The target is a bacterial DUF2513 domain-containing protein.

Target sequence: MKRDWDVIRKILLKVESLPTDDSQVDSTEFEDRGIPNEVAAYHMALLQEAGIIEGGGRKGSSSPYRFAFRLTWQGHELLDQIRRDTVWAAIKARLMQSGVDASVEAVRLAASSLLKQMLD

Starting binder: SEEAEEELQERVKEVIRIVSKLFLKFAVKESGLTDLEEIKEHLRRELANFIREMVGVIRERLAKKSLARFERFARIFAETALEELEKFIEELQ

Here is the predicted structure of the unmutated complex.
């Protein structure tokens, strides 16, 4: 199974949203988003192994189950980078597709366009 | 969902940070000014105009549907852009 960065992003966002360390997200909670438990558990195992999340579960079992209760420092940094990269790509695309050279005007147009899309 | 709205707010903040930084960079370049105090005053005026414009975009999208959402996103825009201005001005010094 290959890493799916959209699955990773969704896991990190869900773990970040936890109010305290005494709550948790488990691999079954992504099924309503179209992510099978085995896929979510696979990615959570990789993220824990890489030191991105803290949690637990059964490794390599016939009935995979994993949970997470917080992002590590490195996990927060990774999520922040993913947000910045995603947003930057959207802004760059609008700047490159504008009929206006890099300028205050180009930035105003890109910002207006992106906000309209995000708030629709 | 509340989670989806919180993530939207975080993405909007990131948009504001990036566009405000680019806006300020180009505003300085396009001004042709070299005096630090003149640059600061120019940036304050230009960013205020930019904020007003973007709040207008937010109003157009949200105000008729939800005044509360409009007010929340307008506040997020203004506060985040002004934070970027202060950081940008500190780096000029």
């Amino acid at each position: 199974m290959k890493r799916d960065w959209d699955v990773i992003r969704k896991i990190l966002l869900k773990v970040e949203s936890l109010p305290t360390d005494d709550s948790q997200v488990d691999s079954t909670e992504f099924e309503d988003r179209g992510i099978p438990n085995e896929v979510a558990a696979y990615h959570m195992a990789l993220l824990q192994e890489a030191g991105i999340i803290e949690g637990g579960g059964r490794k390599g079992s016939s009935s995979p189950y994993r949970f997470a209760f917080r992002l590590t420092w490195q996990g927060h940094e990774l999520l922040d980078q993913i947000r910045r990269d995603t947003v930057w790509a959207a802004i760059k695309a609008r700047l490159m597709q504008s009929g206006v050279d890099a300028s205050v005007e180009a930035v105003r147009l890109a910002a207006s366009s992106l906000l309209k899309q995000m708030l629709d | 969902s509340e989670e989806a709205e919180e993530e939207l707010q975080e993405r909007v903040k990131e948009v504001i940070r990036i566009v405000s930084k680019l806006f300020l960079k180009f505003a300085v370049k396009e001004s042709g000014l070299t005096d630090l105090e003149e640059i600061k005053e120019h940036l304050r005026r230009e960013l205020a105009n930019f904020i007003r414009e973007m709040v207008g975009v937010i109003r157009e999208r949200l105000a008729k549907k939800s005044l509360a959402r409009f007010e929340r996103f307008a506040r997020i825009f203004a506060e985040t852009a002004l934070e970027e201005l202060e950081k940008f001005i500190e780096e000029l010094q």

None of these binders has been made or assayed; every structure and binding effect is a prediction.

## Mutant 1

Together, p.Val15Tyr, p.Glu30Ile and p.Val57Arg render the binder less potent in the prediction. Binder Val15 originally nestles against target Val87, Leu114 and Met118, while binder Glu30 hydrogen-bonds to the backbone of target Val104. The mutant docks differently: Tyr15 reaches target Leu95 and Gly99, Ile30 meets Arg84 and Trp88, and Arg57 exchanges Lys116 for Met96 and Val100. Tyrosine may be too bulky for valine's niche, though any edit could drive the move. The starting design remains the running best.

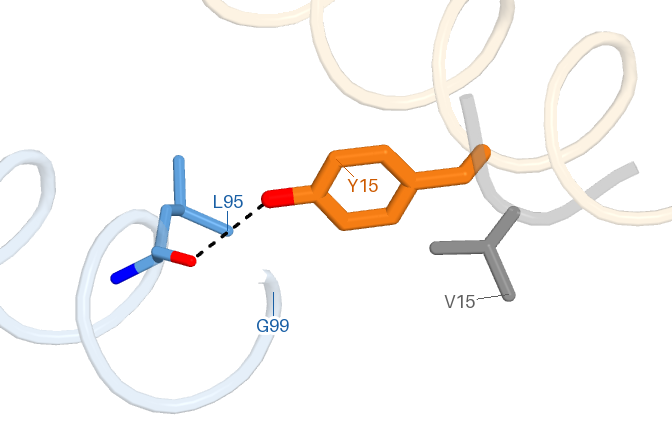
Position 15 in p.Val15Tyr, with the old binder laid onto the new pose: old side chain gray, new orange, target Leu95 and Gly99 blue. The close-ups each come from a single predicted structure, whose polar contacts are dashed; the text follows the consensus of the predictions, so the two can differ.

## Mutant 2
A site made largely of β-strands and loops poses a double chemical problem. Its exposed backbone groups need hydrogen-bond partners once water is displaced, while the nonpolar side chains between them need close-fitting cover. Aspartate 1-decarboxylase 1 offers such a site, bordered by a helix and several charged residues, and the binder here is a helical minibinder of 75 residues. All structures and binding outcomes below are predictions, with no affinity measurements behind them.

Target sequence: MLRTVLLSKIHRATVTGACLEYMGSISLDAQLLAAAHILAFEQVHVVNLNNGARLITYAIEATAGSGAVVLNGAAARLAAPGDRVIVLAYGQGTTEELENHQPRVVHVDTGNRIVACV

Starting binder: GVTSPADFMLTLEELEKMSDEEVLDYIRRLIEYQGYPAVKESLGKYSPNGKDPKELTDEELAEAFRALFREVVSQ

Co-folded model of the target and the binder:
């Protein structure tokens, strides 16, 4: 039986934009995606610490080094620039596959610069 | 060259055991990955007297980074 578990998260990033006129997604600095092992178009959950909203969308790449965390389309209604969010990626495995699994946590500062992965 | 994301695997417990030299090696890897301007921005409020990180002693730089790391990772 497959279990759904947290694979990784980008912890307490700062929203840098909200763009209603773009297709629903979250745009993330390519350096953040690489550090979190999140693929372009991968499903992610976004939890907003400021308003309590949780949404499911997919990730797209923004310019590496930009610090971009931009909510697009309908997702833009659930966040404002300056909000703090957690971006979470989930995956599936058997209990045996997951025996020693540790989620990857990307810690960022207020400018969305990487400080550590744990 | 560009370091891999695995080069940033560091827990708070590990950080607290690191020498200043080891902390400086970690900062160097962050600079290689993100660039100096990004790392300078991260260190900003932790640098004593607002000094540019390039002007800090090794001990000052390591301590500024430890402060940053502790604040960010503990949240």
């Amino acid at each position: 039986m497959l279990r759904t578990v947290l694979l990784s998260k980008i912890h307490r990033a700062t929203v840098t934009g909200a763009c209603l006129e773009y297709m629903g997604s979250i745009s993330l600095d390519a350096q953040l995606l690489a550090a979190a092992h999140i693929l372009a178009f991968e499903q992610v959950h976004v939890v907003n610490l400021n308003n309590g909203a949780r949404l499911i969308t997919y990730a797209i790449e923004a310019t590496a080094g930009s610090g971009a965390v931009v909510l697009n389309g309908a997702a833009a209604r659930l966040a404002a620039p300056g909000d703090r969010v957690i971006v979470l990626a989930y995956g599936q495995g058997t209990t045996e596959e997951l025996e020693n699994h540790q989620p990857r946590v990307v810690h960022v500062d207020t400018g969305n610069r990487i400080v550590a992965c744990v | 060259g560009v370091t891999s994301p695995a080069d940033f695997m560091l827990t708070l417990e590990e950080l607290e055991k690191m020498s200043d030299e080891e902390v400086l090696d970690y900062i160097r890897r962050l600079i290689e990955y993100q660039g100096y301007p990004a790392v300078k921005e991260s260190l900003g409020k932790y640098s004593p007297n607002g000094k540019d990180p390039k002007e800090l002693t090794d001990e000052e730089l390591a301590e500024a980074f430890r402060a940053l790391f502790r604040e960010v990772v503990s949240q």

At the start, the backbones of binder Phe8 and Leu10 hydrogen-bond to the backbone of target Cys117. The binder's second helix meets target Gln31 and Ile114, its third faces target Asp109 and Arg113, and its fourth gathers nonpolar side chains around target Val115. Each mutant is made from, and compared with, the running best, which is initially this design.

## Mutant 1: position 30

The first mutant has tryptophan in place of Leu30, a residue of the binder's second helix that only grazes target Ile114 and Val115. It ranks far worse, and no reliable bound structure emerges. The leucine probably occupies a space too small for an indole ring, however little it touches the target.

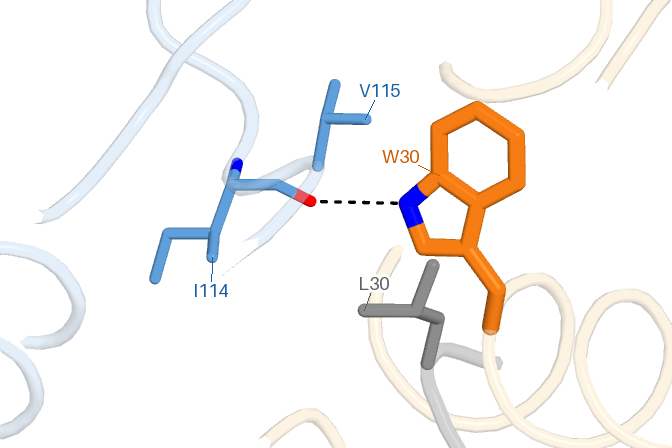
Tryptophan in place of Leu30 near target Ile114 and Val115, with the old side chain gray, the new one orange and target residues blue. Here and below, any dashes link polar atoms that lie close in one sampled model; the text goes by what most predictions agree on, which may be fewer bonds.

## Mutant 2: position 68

.....

Activity:
No pictures belong in the copy; quote exactly the lines from the line containing "The first mutant" through the final line of the material, both ends included.

Result for this task:
The first mutant has tryptophan in place of Leu30, a residue of the binder's second helix that only grazes target Ile114 and Val115. It ranks far worse, and no reliable bound structure emerges. The leucine probably occupies a space too small for an indole ring, however little it touches the target.

Tryptophan in place of Leu30 near target Ile114 and Val115, with the old side chain gray, the new one orange and target residues blue. Here and below, any dashes link polar atoms that lie close in one sampled model; the text goes by what most predictions agree on, which may be fewer bonds.

## Mutant 2: position 68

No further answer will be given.